How could it, in the face of relentless messaging that federal climate policy is unfair to Saskatchewan, that climate solutions are too expensive or not ready for adoption here, that Canadian emissions are small relative to other countries, and even that the climate crisis is exaggerated and can wait? In Saskatchewan today, it appears to be political suicide to even mention climate.
And yet, when we really look at the issue, the urgency for action is staggering. Not only that, but the rest of the world is taking notice and taking action, and Saskatchewan risks severe economic decline unless the province acts fast to jump start its energy transition, providing new areas of economic activity as the oil and gas sector loses markets, and building investor confidence to develop our transition opportunities. Self-interest alone should compel us to act.

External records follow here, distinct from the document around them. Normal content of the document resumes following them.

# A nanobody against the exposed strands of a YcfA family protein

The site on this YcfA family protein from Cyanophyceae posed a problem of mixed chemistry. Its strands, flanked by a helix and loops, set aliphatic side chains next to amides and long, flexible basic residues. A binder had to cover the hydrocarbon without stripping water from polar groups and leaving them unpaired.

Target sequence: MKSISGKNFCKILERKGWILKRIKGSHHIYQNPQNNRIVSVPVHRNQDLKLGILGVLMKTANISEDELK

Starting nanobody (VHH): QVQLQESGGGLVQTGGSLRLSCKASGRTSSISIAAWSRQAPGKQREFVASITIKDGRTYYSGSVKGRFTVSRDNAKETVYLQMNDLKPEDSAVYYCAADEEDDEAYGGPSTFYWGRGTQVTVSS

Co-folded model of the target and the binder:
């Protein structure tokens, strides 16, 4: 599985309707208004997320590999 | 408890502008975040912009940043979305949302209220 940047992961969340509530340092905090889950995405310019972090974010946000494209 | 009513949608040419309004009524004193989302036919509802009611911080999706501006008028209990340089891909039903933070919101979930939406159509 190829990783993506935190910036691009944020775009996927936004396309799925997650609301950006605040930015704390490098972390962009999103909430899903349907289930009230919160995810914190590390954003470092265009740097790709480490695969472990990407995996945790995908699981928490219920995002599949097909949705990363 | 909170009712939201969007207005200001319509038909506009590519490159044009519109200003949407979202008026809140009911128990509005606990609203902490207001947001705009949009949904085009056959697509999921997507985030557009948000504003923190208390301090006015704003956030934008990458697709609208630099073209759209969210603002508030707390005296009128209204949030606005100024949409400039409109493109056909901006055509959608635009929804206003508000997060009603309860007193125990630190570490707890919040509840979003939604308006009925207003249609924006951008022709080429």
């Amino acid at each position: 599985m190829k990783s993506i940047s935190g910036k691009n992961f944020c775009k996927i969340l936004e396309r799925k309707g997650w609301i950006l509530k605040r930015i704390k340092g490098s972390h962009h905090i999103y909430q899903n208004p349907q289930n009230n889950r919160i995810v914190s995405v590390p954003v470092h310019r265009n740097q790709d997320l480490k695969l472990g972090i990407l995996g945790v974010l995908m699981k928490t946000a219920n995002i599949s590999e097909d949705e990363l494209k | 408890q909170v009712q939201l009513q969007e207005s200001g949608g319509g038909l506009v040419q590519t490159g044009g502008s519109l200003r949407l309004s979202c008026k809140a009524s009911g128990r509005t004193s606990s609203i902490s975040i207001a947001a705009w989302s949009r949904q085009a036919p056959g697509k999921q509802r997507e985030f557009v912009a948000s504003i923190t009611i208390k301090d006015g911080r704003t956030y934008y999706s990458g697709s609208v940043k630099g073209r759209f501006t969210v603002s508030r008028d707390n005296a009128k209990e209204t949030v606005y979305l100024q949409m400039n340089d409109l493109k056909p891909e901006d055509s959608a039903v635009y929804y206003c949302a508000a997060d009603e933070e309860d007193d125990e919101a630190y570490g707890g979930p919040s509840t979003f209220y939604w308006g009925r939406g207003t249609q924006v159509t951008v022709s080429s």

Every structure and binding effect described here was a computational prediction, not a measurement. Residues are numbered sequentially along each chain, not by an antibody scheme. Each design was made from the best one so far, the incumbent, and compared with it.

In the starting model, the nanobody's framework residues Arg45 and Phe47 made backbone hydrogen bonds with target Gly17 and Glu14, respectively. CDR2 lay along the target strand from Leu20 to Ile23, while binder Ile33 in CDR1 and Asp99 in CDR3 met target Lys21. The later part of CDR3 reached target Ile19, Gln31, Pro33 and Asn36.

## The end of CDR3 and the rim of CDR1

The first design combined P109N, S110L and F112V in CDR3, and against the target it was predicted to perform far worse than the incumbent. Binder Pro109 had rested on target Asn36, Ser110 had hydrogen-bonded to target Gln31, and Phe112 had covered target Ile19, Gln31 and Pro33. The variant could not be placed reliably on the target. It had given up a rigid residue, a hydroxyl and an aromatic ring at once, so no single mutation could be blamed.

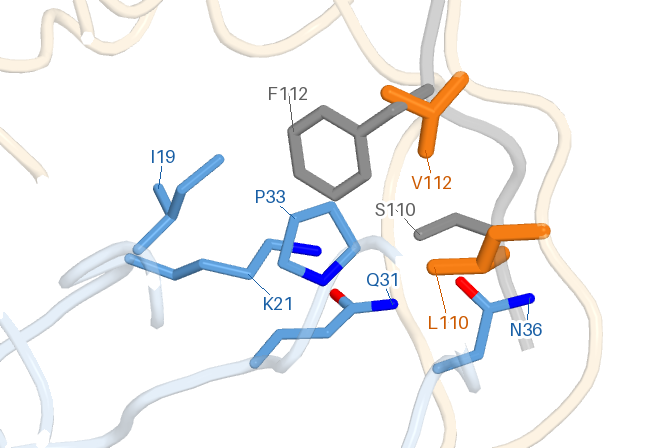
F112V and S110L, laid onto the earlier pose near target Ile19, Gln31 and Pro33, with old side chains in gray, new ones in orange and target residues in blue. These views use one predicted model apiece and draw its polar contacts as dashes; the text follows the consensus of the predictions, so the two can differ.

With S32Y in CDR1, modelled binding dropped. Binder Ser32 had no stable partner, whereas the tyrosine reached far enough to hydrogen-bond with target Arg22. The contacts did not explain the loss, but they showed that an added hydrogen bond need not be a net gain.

And justice magnifies that call. In its 2023 report on the “State of the World’s Human Rights,” Amnesty International calls out countries with high historic emissions to take larger responsibility for phasing out fossil fuels and financing climate action and disaster recovery in lower-income countries (p. 20, “Right to a Healthy Environment”). A 2021 analysis by Carbon Brief found that Canada’s historic emissions were the 10th largest in the world. As justice-seeking citizens of a nation that became wealthy through a high-emitting past, we want our leaders to ensure that, both at home and abroad, our wealth is used to decarbonize and adapt.
Saskatchewan needs ambitious provincial climate policy. Instead, we have aggressive policies to block federal climate policy, and an entire legislature united in their public support for this stance.
So, what can we do? Our proposal
Before the candidates come knocking, build bridges to people who disagree with you on climate: your friends, relatives, people you see at work, in church, and in the groups you belong to. Ask questions, listen faithfully, and find ways to connect. Help the people around you see that a reasonable person is concerned about the climate, and has a plausible vision for action. Use the free guide from Anand Giridharadas, “How to Become a Better Persuader,” which you can download here.
This may sound both scary difficult, and too small to make a difference. But it’s hard to see how any climate policy can gain traction until we build grassroots consensus that it is needed and feasible. As you patiently open up space for climate conversation, you don’t need to win passionate converts. All you need to do is invite a little more curiosity about what can be done.
(If you do win a convert, you can offer them a non-partisan lawn sign from EnviroCollective that says “I Vote for Climate Action.”)
And when the candidates do come knocking, may they discover that public appetite for climate policy is greater than they thought.